The skeletons you see here have a double meaning for Collins, and don’t be fooled, with Collins you are dealing with an experienced artist that is as sophisticated in his meanings as any 14th century artist. These ‘portraits of the dead’ if you will, have their source in a series of paintings of “Women in hats” exhibited in Halifax in 1979. Collins took the series and presents it anew here except the women are now skeletons, better dressed skeletons, better painted skeletons, with eccentric dresses and hats worthy of a kind of painterly couture that take your mind and your view away from the idea of death. The pictures function as Vanitas, a painterly form, that has been a part of the Collins encyclopedic paint box from the beginning. A Vanitas painting is a still life picture in which a skull often appears as well as other symbolic objects that underline the transience of life and the inevitability of our mortality. But Collins’ ever deceiving lusciousness of painting and desire to be in discord with the seriousness of death and therefore with the seriousness of art itself allows you to fulfill the promise of art, to apprehend the joy of life, the joy promised by art. 

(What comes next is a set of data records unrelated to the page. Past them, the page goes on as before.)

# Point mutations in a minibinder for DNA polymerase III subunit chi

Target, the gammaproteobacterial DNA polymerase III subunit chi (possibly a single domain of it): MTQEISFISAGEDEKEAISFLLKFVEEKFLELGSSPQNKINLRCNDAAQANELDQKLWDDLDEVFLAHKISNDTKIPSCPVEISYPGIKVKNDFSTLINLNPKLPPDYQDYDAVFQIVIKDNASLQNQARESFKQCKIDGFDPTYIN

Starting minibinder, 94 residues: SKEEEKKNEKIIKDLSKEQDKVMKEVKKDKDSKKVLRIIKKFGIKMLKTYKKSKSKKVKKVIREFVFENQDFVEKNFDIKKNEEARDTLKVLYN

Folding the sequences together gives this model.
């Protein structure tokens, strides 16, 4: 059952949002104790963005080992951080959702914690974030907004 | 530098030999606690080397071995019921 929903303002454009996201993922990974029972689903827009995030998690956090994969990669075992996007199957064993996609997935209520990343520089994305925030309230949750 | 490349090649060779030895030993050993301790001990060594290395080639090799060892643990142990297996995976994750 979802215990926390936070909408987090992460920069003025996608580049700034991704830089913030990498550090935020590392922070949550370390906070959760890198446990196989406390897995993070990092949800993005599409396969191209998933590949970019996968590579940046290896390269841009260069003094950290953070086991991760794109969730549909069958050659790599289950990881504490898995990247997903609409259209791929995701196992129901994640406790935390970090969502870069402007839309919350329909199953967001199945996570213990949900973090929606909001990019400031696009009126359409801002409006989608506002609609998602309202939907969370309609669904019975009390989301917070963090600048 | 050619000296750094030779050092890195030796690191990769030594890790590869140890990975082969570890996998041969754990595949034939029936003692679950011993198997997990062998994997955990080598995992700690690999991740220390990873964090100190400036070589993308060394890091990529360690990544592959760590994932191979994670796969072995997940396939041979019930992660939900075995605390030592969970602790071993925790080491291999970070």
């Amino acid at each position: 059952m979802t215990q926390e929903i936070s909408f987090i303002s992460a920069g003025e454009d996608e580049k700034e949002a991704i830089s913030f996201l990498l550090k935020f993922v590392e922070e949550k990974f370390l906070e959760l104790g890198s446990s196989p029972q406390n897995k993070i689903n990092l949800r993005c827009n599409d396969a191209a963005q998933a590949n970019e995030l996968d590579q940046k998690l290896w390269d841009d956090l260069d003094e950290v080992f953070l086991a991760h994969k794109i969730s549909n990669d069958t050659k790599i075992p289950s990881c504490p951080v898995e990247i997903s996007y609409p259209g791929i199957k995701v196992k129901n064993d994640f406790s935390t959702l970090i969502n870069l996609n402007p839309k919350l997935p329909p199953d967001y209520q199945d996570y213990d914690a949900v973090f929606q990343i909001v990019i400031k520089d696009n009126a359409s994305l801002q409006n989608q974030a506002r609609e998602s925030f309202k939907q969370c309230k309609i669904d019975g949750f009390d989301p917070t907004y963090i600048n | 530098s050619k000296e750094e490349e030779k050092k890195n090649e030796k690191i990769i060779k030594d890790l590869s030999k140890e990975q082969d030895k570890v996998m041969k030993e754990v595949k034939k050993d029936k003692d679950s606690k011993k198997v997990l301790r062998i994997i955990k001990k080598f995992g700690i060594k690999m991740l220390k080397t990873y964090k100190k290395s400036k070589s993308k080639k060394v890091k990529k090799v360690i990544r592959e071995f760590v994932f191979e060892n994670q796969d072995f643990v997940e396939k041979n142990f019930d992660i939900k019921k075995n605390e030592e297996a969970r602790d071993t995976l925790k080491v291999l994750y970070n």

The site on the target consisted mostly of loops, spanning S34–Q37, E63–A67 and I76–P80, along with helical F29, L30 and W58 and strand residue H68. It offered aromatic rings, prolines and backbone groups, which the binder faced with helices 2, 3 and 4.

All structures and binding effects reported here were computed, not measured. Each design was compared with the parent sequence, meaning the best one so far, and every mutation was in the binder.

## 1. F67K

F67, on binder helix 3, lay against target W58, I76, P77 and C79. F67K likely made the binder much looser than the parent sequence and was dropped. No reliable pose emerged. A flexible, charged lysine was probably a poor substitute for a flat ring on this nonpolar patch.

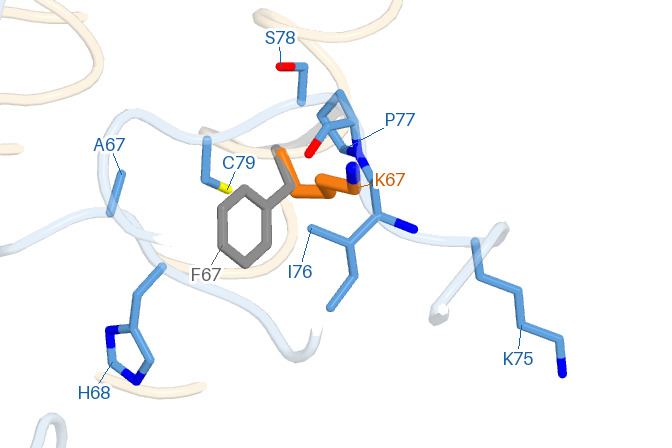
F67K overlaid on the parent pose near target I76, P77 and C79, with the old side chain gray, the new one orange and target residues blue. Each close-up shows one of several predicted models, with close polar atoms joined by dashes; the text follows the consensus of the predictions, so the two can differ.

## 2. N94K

So as in the Decameron, Collins doesn’t linger on the idea of death and takes you through the skeletons and the Vanitas back to painting and through painting to the depth of his understanding of painting to the still-lifes and landscapes we are accustomed to seeing from him as though saying, ‘yes, we are in dark times, but life goes on.’ Art goes on. So, apprehend, if you will, ‘Joy of Life’, a recent work by Collins, completed in time for this show, that embodies painting at its most expressive, at its most meaningful, a seeming wall of graffiti, by Matisse, by Basquiat and too many other artists that Collins knows about who have now passed to immortality. It’s still life, on top of a landscape, on top of a Vanitas. 

As Collins himself has put it; “Every time I start to paint I have 5000 artists in my head.” It’s more like he has 5000 ideas and thoughts, some conscious, some unconscious, but they all come together on a canvas helping him to put some order in his own chaos, in our chaos, writing his own Decameron.